De l’élégante silhouette de cette femme se distingue une broche en strass en forme de l’insecte. Comme une représentation de la beauté, de l’éphémère aussi et de l’émancipation, c’est cette broche qui contient la force affective de la volonté de Yeongsun autant qu’elle augure les rencontres qui vont insuffler un nouvel élan dans sa vie. Lorsqu’elle la prend dans ses mains, assise dans une sorte de boîte de nuit déserte aux néons chamarrés, le papillon forme un agencement qui lie les extrémités du corps. D’abord, un plan montre les sandales aux ongles vernis, puis la main qui accompagne le décrochage de la broche. Mains et pieds sont ainsi entrelacés par le papillon, toute la chair est mûe par cette irrépressible flamme. Cette idée se retrouve dès lors avec la séquence de rencontre qui advient, peut-être la plus belle du film.

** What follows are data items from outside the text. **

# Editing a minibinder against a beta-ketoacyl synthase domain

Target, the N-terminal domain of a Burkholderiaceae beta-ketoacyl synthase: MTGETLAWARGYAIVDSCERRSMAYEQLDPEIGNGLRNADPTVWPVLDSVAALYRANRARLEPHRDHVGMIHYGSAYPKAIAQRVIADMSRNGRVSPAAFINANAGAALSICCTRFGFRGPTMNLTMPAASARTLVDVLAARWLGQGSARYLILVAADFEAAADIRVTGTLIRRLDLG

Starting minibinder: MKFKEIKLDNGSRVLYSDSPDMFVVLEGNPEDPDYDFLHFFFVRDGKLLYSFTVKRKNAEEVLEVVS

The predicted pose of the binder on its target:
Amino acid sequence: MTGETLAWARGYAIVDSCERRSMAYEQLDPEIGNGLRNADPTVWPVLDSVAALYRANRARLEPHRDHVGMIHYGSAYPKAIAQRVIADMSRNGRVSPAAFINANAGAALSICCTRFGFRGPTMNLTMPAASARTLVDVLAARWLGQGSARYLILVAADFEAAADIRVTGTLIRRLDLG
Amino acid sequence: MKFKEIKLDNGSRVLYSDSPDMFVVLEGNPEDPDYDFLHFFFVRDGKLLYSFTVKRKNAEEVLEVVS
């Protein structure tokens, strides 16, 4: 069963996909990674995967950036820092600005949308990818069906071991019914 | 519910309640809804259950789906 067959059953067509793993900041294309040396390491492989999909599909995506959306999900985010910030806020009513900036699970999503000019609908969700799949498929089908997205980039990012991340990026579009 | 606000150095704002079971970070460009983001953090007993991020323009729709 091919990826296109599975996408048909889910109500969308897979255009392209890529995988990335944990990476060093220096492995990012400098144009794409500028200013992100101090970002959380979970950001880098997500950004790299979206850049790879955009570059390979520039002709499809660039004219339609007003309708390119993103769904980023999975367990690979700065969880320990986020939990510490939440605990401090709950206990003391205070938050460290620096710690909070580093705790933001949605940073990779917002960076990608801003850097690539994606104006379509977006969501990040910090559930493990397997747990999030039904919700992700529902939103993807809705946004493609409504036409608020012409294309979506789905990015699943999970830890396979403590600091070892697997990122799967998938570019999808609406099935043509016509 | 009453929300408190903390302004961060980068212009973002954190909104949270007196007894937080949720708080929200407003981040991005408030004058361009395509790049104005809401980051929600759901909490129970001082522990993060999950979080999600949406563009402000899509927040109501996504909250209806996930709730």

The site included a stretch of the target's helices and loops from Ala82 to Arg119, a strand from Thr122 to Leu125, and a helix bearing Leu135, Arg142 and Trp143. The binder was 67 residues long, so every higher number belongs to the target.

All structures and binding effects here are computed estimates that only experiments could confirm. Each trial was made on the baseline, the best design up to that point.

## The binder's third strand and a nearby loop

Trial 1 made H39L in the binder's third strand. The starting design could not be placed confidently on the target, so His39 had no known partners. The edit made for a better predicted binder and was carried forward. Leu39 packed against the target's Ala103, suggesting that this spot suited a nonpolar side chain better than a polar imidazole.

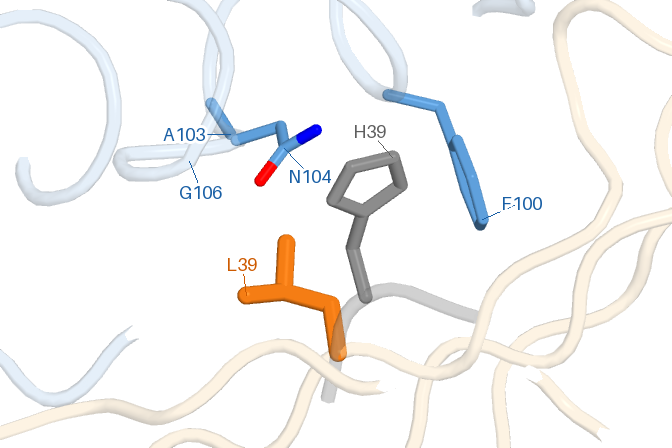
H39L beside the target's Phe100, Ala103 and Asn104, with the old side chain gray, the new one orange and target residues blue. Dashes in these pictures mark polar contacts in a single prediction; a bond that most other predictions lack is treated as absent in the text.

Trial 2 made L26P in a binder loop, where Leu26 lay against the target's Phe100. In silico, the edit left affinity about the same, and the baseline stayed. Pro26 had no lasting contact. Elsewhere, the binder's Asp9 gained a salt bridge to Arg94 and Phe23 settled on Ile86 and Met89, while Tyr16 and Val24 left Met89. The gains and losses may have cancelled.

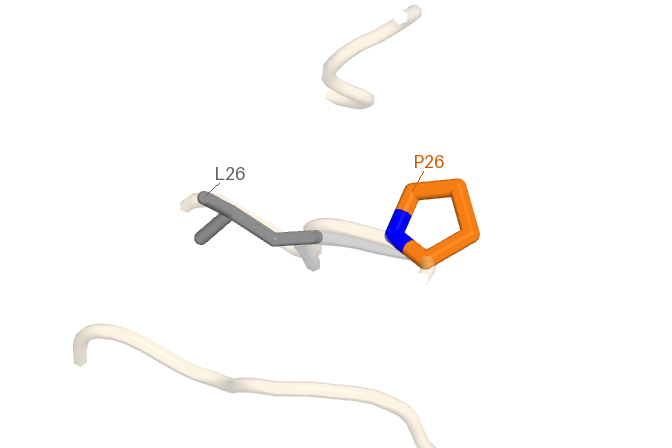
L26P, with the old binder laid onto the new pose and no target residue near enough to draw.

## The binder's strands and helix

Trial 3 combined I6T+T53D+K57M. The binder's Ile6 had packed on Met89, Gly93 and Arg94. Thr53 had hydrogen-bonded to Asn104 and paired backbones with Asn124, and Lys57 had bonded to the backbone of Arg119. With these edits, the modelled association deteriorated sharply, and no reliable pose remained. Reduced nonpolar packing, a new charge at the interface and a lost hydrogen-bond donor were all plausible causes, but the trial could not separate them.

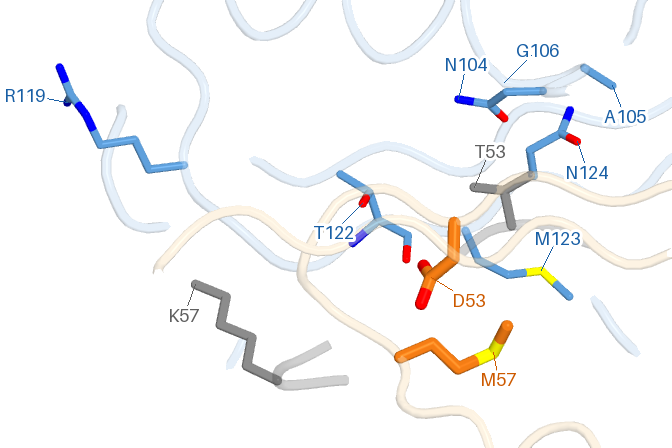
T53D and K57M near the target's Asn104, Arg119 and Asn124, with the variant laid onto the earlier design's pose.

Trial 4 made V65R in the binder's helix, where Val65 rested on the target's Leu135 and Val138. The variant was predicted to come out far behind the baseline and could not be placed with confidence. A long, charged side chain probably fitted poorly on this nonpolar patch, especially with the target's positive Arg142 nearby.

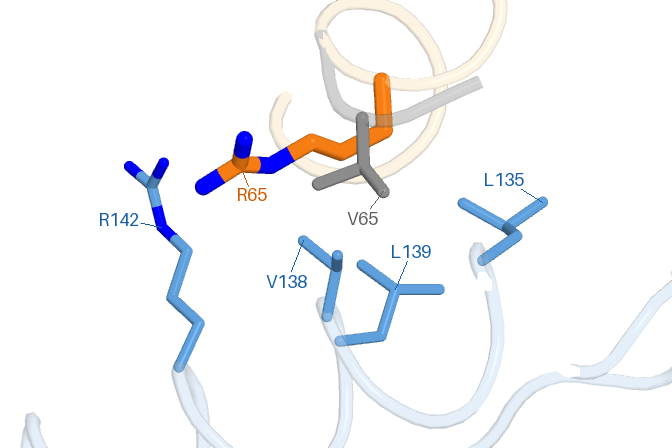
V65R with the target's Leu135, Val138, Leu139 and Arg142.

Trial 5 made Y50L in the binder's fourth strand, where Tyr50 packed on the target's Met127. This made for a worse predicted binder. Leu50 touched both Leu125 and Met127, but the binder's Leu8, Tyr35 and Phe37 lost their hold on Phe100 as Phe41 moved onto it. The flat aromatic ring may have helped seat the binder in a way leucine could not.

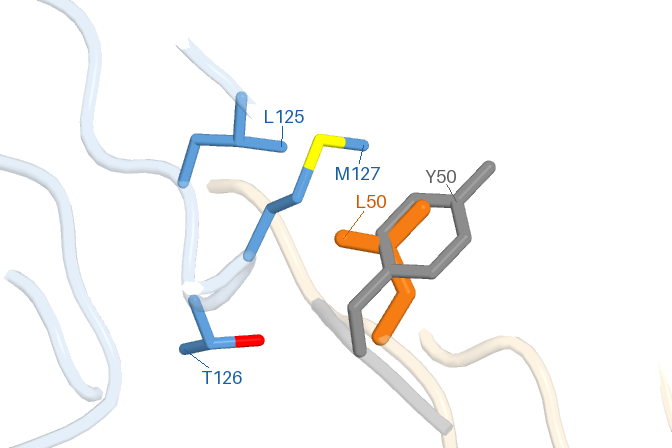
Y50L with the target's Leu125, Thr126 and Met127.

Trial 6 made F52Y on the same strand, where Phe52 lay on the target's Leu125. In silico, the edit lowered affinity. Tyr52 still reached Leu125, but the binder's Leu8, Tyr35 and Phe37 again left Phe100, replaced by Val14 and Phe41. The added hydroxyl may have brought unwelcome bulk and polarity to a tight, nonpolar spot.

Le papillon s’échappe, elle le cherche de ses doigts qui rencontrent ceux d’un homme. Liés par une étreinte dansée, ils effectuent plus tard, allongés sur un lit bleu, un ballet de pieds. Moment d’amour, autant que celui d’une liberté retrouvée, qui ne peut avoir lieu qu’en engageant le corps et toutes ses lisières.`

Si First Summer immortalise un crépuscule, celui d’une vie, au moment où il y a un conflit entre des noces et des funérailles, ce premier été possède la saveur d’une première fois. Il est celui du jaillissement du désir, contenu, réprimé pendant toute une vie, faite d’une relation maritale décevante et violente. Les mots de Yeongsun à sa fille bouleversent par l’évocation de la radicalité du malheur conjugal et de la résignation qui a pesé sur elle, autant qu’ils témoignent de la cruauté à devoir aider un homme déliquescent jamais aimé.

Les ailes du papillon, les ailes du désir, convertissent le crépuscule du personnage féminin en une nouvelle aube vaporeuse, celle des envols, des nuages flottants, à la peau drapée dans une robe moirée suspendue.